**WHAT IS REQUIRED**
Here the job is to print only the lines from the one containing "We begin in" to the end of the entries, both included, exactly as they stand, with pictures excluded.

Items from a dataset

○ ○ ○ ○

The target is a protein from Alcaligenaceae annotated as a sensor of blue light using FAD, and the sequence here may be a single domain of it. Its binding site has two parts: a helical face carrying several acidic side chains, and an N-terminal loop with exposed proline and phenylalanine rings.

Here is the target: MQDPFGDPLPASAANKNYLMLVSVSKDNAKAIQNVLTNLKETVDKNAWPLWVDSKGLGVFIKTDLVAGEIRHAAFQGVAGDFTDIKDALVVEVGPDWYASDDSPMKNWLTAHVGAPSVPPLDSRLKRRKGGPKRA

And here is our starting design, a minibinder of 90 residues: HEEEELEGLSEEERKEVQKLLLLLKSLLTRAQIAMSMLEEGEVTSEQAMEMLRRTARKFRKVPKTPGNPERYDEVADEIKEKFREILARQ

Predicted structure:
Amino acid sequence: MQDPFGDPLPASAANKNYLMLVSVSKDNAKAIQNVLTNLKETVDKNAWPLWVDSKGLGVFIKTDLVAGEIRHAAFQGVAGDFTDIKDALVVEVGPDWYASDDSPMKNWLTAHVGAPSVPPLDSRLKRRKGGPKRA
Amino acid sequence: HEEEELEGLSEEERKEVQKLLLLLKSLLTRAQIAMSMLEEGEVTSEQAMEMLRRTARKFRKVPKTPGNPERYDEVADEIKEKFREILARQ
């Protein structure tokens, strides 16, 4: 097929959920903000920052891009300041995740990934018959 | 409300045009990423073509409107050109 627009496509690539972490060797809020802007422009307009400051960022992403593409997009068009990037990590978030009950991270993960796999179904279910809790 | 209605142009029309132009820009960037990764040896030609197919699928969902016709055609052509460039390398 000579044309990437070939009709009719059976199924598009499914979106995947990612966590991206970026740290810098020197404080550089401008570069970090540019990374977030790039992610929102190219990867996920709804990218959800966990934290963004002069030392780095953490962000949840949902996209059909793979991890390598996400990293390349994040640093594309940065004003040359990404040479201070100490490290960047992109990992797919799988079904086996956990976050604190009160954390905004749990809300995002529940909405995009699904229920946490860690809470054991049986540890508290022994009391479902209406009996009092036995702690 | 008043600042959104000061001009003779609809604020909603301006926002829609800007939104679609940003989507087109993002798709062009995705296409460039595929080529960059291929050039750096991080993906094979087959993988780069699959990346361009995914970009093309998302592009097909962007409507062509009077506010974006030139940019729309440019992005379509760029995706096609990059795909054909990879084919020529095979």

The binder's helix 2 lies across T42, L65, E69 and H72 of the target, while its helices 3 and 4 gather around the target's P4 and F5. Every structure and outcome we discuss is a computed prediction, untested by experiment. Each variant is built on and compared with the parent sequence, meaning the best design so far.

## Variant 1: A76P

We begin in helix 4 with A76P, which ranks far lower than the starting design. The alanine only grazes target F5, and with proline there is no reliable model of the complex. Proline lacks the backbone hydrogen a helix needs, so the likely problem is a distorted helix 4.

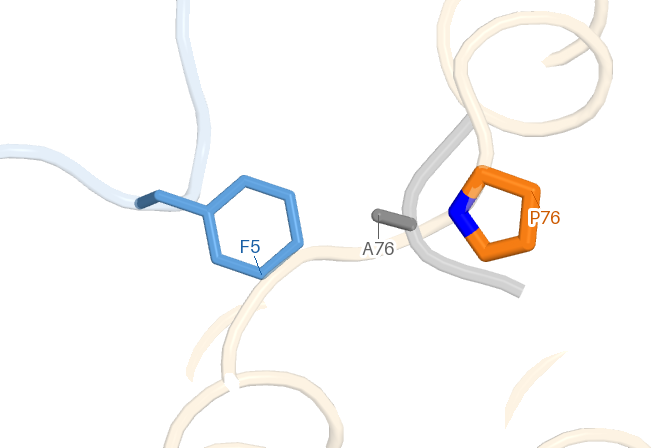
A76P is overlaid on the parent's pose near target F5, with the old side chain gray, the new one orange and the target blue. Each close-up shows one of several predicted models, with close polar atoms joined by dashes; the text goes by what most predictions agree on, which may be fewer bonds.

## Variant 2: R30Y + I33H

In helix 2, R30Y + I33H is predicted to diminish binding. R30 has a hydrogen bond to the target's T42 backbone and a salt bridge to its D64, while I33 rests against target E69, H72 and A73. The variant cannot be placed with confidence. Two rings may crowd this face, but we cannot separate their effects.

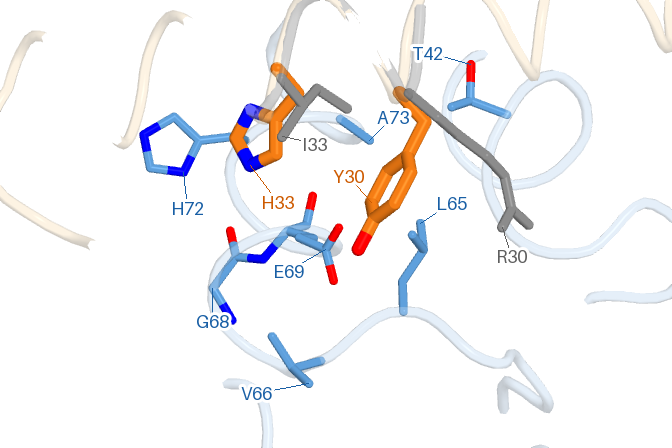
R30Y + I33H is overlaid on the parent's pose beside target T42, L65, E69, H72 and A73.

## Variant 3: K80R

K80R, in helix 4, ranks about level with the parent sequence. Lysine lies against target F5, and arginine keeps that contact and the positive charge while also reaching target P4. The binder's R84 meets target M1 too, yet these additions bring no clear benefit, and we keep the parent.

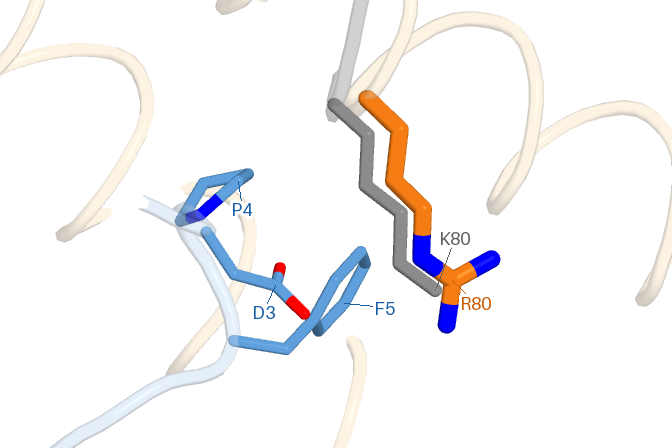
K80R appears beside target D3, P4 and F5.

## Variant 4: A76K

○ ○ ○ ○

**TASK OUTPUT**
We begin in helix 4 with A76P, which ranks far lower than the starting design. The alanine only grazes target F5, and with proline there is no reliable model of the complex. Proline lacks the backbone hydrogen a helix needs, so the likely problem is a distorted helix 4.

A76P is overlaid on the parent's pose near target F5, with the old side chain gray, the new one orange and the target blue. Each close-up shows one of several predicted models, with close polar atoms joined by dashes; the text goes by what most predictions agree on, which may be fewer bonds.

## Variant 2: R30Y + I33H

In helix 2, R30Y + I33H is predicted to diminish binding. R30 has a hydrogen bond to the target's T42 backbone and a salt bridge to its D64, while I33 rests against target E69, H72 and A73. The variant cannot be placed with confidence. Two rings may crowd this face, but we cannot separate their effects.

R30Y + I33H is overlaid on the parent's pose beside target T42, L65, E69, H72 and A73.

## Variant 3: K80R

K80R, in helix 4, ranks about level with the parent sequence. Lysine lies against target F5, and arginine keeps that contact and the positive charge while also reaching target P4. The binder's R84 meets target M1 too, yet these additions bring no clear benefit, and we keep the parent.

K80R appears beside target D3, P4 and F5.

## Variant 4: A76K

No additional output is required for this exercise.